AIM OF THE EXERCISE
Excluding images, repeat the data exactly as given.

Data items
--- START ---

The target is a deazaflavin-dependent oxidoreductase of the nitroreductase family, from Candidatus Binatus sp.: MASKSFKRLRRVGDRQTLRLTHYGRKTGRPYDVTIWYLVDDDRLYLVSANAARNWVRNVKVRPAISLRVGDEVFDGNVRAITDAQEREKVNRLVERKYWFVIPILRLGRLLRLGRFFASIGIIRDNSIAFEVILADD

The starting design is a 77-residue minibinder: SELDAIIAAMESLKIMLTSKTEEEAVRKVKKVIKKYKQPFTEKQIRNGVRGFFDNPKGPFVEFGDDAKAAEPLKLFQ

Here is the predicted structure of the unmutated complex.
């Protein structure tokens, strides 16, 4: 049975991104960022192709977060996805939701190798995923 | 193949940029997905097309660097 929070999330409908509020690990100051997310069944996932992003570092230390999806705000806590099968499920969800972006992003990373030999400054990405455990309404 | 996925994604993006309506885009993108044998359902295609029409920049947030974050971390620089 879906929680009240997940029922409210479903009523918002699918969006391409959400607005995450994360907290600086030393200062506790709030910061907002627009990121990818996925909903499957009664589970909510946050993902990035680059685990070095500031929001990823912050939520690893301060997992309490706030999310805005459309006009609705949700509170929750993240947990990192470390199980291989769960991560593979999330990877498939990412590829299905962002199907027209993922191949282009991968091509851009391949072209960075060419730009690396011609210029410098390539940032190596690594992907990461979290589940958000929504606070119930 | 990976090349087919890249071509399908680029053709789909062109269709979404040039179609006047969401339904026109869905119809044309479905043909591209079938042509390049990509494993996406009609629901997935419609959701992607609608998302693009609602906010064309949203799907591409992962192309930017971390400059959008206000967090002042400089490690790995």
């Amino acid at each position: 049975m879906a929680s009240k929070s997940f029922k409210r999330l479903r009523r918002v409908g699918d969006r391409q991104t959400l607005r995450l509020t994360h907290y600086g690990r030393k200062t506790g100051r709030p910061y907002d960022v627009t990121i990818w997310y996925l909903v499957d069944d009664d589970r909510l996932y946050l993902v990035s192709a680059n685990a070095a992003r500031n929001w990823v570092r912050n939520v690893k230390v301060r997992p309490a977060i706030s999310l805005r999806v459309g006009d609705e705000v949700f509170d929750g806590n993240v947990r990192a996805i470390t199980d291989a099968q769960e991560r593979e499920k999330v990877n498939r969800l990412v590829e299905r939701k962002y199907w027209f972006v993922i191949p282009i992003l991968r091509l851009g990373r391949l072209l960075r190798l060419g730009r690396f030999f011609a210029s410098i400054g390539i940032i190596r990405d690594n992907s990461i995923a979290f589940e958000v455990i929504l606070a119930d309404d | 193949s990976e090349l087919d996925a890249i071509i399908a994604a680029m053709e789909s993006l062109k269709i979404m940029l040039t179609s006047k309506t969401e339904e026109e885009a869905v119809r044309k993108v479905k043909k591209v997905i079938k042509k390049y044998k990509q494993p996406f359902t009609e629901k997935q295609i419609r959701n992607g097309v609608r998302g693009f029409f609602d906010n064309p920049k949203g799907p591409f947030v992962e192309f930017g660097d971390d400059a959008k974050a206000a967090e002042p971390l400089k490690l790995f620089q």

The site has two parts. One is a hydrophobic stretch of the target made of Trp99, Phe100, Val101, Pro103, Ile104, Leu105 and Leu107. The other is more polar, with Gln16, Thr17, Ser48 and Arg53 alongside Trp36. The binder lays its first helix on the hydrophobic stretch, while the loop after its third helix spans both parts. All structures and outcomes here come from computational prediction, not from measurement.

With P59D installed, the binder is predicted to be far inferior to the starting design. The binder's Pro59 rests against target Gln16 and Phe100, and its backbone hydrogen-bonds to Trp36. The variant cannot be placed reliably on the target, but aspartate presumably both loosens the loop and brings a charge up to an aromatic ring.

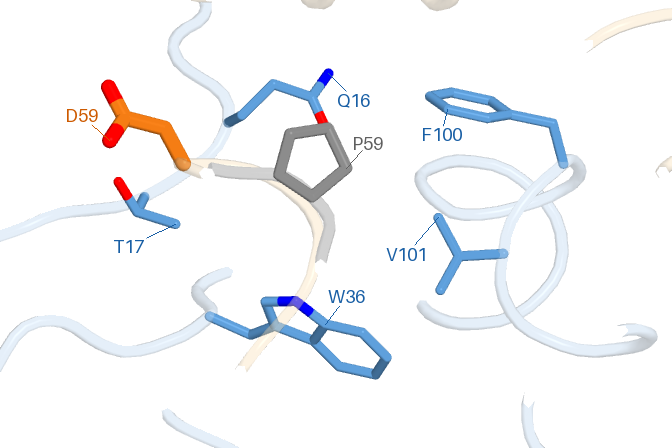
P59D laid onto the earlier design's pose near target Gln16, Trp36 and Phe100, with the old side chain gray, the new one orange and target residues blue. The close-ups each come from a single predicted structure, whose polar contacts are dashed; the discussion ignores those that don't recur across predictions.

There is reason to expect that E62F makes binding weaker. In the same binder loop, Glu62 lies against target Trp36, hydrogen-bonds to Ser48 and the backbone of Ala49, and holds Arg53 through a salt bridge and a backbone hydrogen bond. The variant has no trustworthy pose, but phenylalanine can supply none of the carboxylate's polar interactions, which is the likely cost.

--- END ---

TASK RESULT
The target is a deazaflavin-dependent oxidoreductase of the nitroreductase family, from Candidatus Binatus sp.: MASKSFKRLRRVGDRQTLRLTHYGRKTGRPYDVTIWYLVDDDRLYLVSANAARNWVRNVKVRPAISLRVGDEVFDGNVRAITDAQEREKVNRLVERKYWFVIPILRLGRLLRLGRFFASIGIIRDNSIAFEVILADD

The starting design is a 77-residue minibinder: SELDAIIAAMESLKIMLTSKTEEEAVRKVKKVIKKYKQPFTEKQIRNGVRGFFDNPKGPFVEFGDDAKAAEPLKLFQ

Here is the predicted structure of the unmutated complex.
């Protein structure tokens, strides 16, 4: 049975991104960022192709977060996805939701190798995923 | 193949940029997905097309660097 929070999330409908509020690990100051997310069944996932992003570092230390999806705000806590099968499920969800972006992003990373030999400054990405455990309404 | 996925994604993006309506885009993108044998359902295609029409920049947030974050971390620089 879906929680009240997940029922409210479903009523918002699918969006391409959400607005995450994360907290600086030393200062506790709030910061907002627009990121990818996925909903499957009664589970909510946050993902990035680059685990070095500031929001990823912050939520690893301060997992309490706030999310805005459309006009609705949700509170929750993240947990990192470390199980291989769960991560593979999330990877498939990412590829299905962002199907027209993922191949282009991968091509851009391949072209960075060419730009690396011609210029410098390539940032190596690594992907990461979290589940958000929504606070119930 | 990976090349087919890249071509399908680029053709789909062109269709979404040039179609006047969401339904026109869905119809044309479905043909591209079938042509390049990509494993996406009609629901997935419609959701992607609608998302693009609602906010064309949203799907591409992962192309930017971390400059959008206000967090002042400089490690790995």
């Amino acid at each position: 049975m879906a929680s009240k929070s997940f029922k409210r999330l479903r009523r918002v409908g699918d969006r391409q991104t959400l607005r995450l509020t994360h907290y600086g690990r030393k200062t506790g100051r709030p910061y907002d960022v627009t990121i990818w997310y996925l909903v499957d069944d009664d589970r909510l996932y946050l993902v990035s192709a680059n685990a070095a992003r500031n929001w990823v570092r912050n939520v690893k230390v301060r997992p309490a977060i706030s999310l805005r999806v459309g006009d609705e705000v949700f509170d929750g806590n993240v947990r990192a996805i470390t199980d291989a099968q769960e991560r593979e499920k999330v990877n498939r969800l990412v590829e299905r939701k962002y199907w027209f972006v993922i191949p282009i992003l991968r091509l851009g990373r391949l072209l960075r190798l060419g730009r690396f030999f011609a210029s410098i400054g390539i940032i190596r990405d690594n992907s990461i995923a979290f589940e958000v455990i929504l606070a119930d309404d | 193949s990976e090349l087919d996925a890249i071509i399908a994604a680029m053709e789909s993006l062109k269709i979404m940029l040039t179609s006047k309506t969401e339904e026109e885009a869905v119809r044309k993108v479905k043909k591209v997905i079938k042509k390049y044998k990509q494993p996406f359902t009609e629901k997935q295609i419609r959701n992607g097309v609608r998302g693009f029409f609602d906010n064309p920049k949203g799907p591409f947030v992962e192309f930017g660097d971390d400059a959008k974050a206000a967090e002042p971390l400089k490690l790995f620089q």

The site has two parts. One is a hydrophobic stretch of the target made of Trp99, Phe100, Val101, Pro103, Ile104, Leu105 and Leu107. The other is more polar, with Gln16, Thr17, Ser48 and Arg53 alongside Trp36. The binder lays its first helix on the hydrophobic stretch, while the loop after its third helix spans both parts. All structures and outcomes here come from computational prediction, not from measurement.

With P59D installed, the binder is predicted to be far inferior to the starting design. The binder's Pro59 rests against target Gln16 and Phe100, and its backbone hydrogen-bonds to Trp36. The variant cannot be placed reliably on the target, but aspartate presumably both loosens the loop and brings a charge up to an aromatic ring.

P59D laid onto the earlier design's pose near target Gln16, Trp36 and Phe100, with the old side chain gray, the new one orange and target residues blue. The close-ups each come from a single predicted structure, whose polar contacts are dashed; the discussion ignores those that don't recur across predictions.

There is reason to expect that E62F makes binding weaker. In the same binder loop, Glu62 lies against target Trp36, hydrogen-bonds to Ser48 and the backbone of Ala49, and holds Arg53 through a salt bridge and a backbone hydrogen bond. The variant has no trustworthy pose, but phenylalanine can supply none of the carboxylate's polar interactions, which is the likely cost.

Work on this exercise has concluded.